Po dzisiejszej decyzji radnych Gdańska o usunięciu pomnika ks. Henryka Jankowskiego i pozbawieniu go honorowego obywatelstwa miasta, Zarząd Regionu Gdańskiego NSZZ „Solidarność” postanowił, że sam zajmie się demontażem monumentu.
Zostanie on rozebrany w piątek. - Nie jesteśmy w stanie go ochraniać i może być zniszczony, bo miasto Gdańsk nie chroni pomników przed bandytami - oświadczył szef Zarządu gdańskiej „Solidarność” Krzysztof Dośla, będący także przewodniczącym Społecznego Komitetu Budowy Pomnika.

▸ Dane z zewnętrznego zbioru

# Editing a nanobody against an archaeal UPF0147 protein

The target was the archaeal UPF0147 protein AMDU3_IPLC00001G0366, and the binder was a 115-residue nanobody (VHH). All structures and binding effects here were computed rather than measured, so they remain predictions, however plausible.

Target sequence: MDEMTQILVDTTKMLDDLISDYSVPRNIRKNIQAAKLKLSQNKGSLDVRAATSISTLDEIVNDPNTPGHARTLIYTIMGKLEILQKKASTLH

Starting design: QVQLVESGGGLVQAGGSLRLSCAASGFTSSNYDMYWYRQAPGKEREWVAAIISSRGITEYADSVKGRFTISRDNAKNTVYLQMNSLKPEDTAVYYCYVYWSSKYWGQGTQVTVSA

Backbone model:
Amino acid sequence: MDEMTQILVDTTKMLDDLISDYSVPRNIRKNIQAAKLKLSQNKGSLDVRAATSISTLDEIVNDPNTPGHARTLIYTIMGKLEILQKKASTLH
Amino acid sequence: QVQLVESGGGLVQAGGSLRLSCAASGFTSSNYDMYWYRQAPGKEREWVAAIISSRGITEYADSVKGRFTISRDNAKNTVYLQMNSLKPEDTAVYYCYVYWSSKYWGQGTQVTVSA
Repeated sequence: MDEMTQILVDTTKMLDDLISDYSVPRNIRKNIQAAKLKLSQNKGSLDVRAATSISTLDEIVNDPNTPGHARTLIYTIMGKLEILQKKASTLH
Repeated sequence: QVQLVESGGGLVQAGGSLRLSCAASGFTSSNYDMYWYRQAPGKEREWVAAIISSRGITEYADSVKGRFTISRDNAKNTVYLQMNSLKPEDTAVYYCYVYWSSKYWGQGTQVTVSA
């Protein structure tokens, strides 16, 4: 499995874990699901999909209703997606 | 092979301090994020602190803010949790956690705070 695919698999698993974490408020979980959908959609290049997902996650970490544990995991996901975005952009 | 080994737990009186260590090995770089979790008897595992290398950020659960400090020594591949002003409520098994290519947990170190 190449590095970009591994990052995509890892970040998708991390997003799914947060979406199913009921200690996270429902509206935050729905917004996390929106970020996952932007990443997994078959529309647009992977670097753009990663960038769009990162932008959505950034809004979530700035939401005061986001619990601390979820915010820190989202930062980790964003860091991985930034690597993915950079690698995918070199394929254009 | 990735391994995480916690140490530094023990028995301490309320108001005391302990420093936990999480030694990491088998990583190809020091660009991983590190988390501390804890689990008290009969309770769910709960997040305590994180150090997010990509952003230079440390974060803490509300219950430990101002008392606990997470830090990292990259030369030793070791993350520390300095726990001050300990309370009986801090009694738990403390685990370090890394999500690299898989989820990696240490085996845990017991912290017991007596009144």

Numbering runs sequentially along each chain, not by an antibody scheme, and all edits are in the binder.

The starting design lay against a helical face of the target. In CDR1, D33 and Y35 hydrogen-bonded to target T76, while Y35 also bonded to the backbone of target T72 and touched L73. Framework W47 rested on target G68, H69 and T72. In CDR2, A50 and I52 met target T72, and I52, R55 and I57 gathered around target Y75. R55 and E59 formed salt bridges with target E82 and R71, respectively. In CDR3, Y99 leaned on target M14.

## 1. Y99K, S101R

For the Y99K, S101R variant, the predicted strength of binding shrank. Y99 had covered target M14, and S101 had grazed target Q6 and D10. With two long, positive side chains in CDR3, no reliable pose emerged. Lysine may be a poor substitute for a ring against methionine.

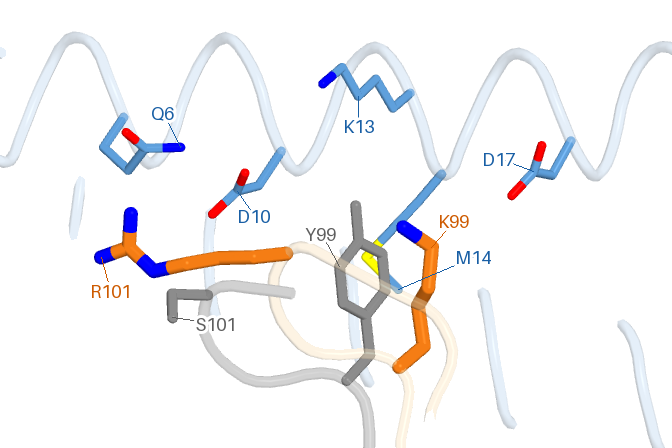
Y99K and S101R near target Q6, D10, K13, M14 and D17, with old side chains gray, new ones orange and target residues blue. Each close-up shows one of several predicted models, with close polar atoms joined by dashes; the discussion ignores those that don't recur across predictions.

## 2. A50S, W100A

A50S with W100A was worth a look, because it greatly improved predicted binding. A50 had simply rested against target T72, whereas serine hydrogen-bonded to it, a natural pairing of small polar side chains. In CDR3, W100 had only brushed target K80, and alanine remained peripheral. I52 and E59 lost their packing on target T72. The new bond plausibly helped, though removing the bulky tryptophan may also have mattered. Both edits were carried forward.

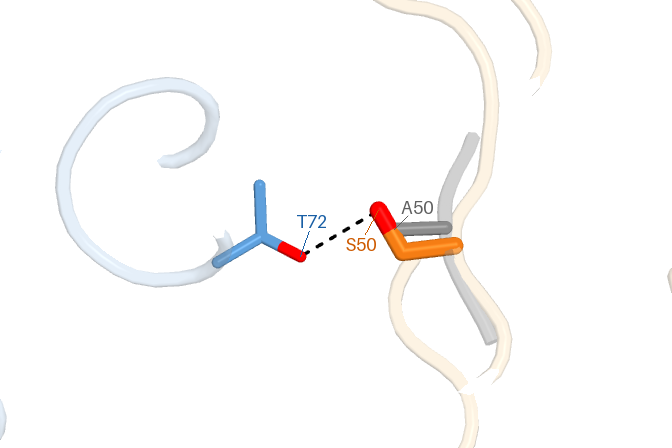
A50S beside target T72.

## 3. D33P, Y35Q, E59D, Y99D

Radni Gdańska na czwartkowej sesji zagłosowali za odebraniem ks. Henrykowi Jankowskiemu honorowego obywatelstwa miasta oraz usunięciem jego pomnika i imienia duchownego ze skweru, na którym stoi monument. Dzisiejsze decyzje radnych związane były z oskarżeniami zmarłego w 2010 r. kapłana o wykorzystywanie seksualne dzieci.
"Sami zdemontujemy pomnik, żeby ktoś inny go nie zniszczył. Nie jesteśmy w stanie ochraniać pomnika, a jest niemal pewnym, że przy takiej przychylności władz miasta jego zniszczenie to tylko kwestia czasu" - poinformował Krzysztof Dośla.
Miejsce przeniesienia pomnika na razie nie jest jeszcze znane.